## EXERCISE BRIEF
Transcribe exactly each line of the entries, from the opening line to the line with "Folding the sequences", with both of those lines included.

## Dataset records
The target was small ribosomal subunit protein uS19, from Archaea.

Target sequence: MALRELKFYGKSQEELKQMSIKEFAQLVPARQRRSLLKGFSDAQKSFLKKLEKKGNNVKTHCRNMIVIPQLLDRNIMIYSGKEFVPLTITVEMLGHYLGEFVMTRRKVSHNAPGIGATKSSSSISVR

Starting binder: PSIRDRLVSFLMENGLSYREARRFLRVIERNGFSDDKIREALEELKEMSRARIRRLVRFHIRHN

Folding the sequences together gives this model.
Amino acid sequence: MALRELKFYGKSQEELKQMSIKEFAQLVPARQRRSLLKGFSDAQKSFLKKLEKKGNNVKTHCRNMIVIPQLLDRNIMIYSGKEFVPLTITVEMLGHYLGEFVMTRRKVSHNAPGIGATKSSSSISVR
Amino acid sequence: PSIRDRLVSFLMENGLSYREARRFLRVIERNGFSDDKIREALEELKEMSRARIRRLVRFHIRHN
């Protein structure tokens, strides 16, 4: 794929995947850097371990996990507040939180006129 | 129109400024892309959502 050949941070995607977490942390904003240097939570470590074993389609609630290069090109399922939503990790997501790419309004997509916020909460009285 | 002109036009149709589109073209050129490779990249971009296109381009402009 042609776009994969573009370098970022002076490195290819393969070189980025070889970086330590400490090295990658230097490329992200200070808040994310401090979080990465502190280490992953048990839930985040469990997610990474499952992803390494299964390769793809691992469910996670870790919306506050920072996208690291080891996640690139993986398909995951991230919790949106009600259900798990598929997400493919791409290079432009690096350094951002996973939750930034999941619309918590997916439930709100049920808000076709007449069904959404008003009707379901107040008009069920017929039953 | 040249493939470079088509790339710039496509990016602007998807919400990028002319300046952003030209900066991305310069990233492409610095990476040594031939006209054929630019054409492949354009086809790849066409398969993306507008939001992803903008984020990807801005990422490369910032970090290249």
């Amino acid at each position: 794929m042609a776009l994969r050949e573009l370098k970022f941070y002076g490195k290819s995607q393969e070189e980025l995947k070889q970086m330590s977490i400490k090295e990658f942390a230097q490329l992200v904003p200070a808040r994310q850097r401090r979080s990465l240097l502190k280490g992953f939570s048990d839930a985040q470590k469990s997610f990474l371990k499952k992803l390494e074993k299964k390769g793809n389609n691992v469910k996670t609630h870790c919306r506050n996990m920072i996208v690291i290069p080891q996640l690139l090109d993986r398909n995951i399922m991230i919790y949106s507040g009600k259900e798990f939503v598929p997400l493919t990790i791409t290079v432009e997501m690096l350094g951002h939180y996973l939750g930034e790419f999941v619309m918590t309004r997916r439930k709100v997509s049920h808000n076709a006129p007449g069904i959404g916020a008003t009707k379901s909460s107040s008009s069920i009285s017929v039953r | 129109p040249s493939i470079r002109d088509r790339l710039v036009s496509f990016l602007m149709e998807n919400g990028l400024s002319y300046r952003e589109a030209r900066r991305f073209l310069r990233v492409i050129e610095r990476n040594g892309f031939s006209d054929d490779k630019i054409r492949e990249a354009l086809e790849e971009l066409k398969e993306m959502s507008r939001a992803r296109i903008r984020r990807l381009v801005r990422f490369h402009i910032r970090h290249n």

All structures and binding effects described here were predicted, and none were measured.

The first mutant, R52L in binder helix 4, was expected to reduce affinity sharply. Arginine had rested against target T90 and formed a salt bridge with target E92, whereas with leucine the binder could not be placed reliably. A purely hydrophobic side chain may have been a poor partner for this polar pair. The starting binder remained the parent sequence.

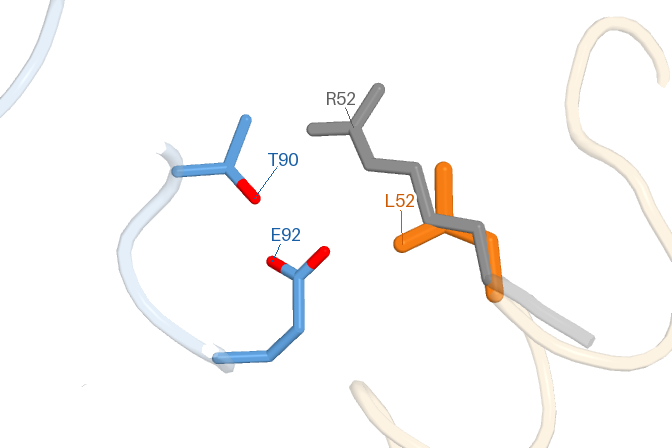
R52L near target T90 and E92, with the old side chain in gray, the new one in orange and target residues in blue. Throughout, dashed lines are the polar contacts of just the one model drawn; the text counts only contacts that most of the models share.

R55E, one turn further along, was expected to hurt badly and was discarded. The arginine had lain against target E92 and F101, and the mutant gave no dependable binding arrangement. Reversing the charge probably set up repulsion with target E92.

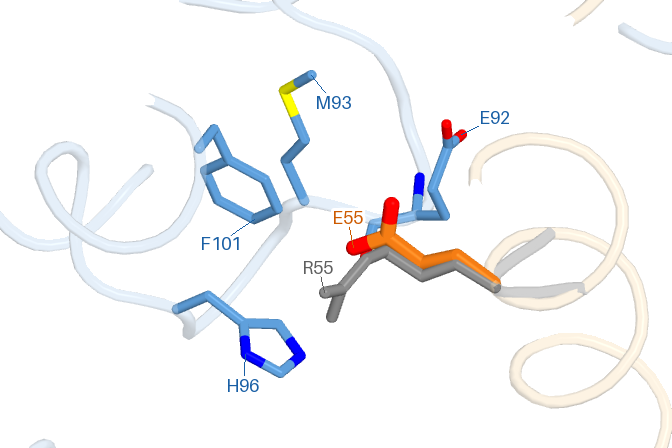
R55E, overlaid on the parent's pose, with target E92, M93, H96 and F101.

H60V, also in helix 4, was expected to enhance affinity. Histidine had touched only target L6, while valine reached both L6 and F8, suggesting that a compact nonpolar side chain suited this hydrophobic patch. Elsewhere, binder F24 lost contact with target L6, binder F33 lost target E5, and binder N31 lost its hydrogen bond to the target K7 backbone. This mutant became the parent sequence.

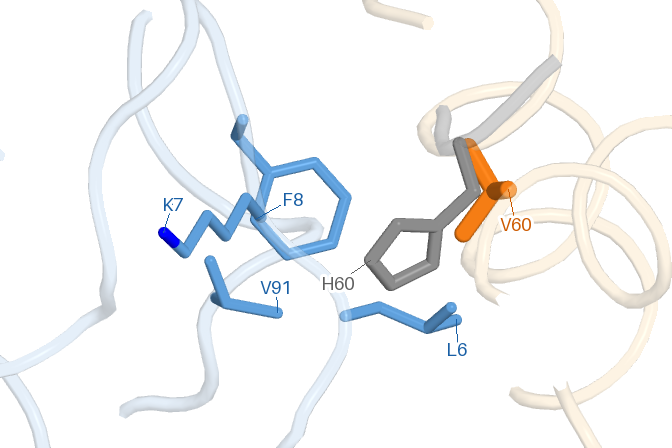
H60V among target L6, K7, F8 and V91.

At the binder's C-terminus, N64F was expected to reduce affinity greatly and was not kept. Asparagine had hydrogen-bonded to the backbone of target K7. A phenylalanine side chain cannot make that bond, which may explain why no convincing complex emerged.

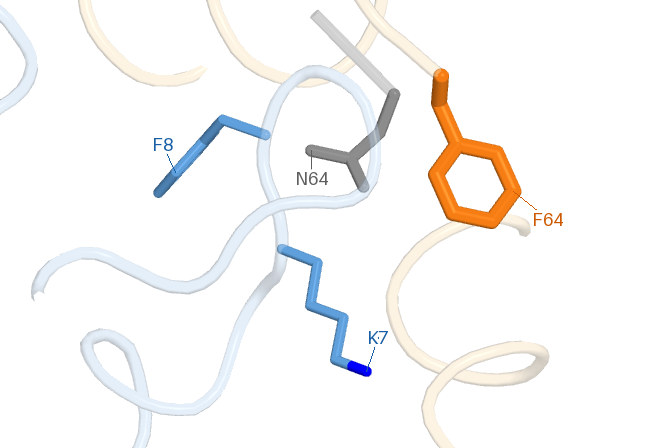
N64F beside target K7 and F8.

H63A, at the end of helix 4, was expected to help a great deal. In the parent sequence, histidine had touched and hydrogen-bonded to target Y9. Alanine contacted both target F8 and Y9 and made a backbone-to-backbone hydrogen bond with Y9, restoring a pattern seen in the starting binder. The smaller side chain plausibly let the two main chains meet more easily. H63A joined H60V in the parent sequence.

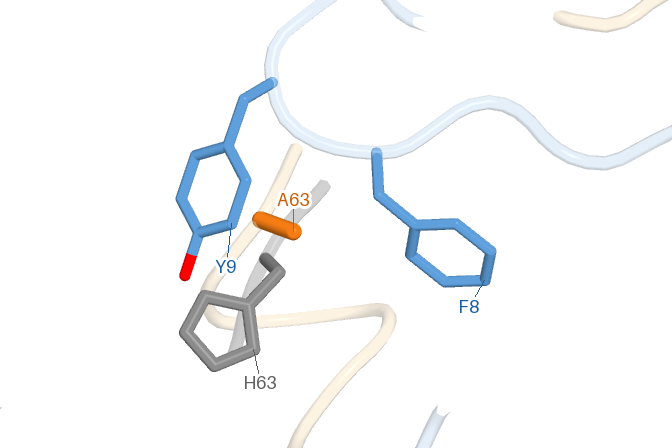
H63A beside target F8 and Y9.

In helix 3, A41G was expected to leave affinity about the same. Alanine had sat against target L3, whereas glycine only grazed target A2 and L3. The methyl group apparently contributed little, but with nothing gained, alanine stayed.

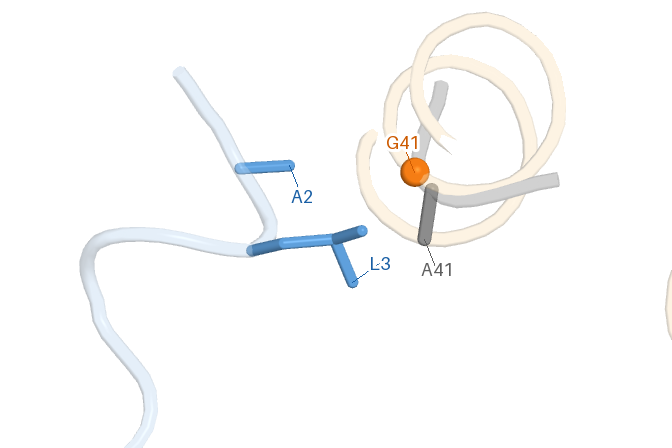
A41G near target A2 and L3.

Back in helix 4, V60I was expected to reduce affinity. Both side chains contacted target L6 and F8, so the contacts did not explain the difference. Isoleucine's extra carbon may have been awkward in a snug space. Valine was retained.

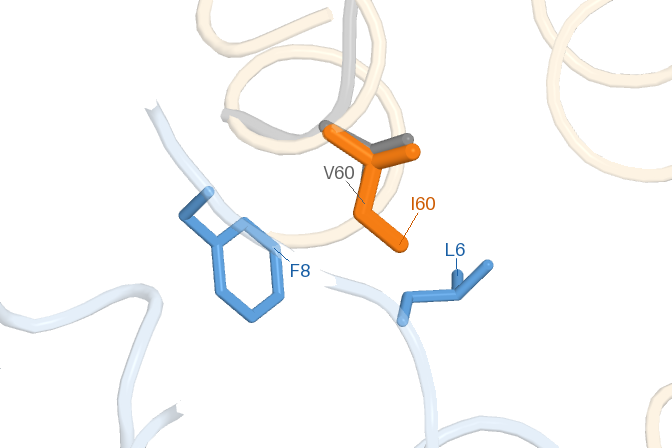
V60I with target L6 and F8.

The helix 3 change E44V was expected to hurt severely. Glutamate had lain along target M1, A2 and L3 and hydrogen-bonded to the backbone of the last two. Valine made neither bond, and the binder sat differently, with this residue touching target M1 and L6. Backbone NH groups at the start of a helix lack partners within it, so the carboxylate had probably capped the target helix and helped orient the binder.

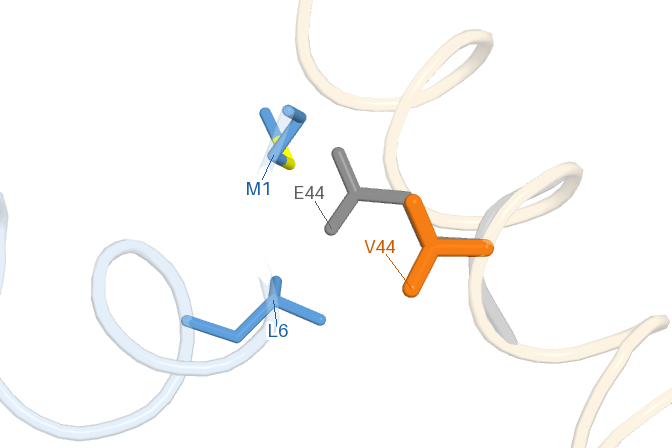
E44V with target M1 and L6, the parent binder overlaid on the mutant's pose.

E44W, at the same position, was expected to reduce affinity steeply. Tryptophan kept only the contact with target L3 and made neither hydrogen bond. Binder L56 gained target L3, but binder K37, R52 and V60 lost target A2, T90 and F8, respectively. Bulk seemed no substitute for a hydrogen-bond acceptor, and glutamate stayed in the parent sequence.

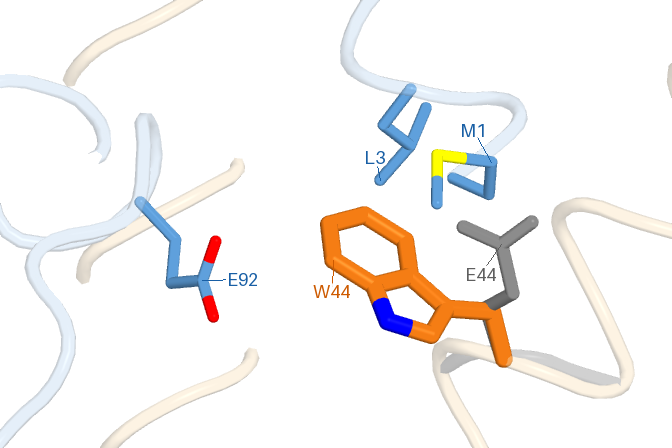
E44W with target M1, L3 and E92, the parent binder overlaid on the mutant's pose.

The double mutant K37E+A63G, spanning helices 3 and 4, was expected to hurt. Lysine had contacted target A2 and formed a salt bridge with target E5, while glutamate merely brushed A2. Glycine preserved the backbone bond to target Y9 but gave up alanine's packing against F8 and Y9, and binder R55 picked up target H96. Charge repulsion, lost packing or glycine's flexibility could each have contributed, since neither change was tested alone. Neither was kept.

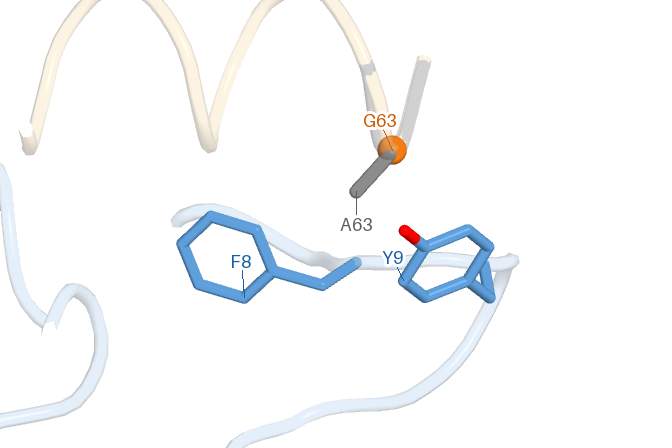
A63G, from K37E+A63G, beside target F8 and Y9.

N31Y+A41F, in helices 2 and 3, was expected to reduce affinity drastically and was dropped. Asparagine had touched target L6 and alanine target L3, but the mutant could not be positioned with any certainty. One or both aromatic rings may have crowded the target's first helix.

## WRITTEN ANSWER
The target was small ribosomal subunit protein uS19, from Archaea.

Target sequence: MALRELKFYGKSQEELKQMSIKEFAQLVPARQRRSLLKGFSDAQKSFLKKLEKKGNNVKTHCRNMIVIPQLLDRNIMIYSGKEFVPLTITVEMLGHYLGEFVMTRRKVSHNAPGIGATKSSSSISVR

Starting binder: PSIRDRLVSFLMENGLSYREARRFLRVIERNGFSDDKIREALEELKEMSRARIRRLVRFHIRHN

Folding the sequences together gives this model.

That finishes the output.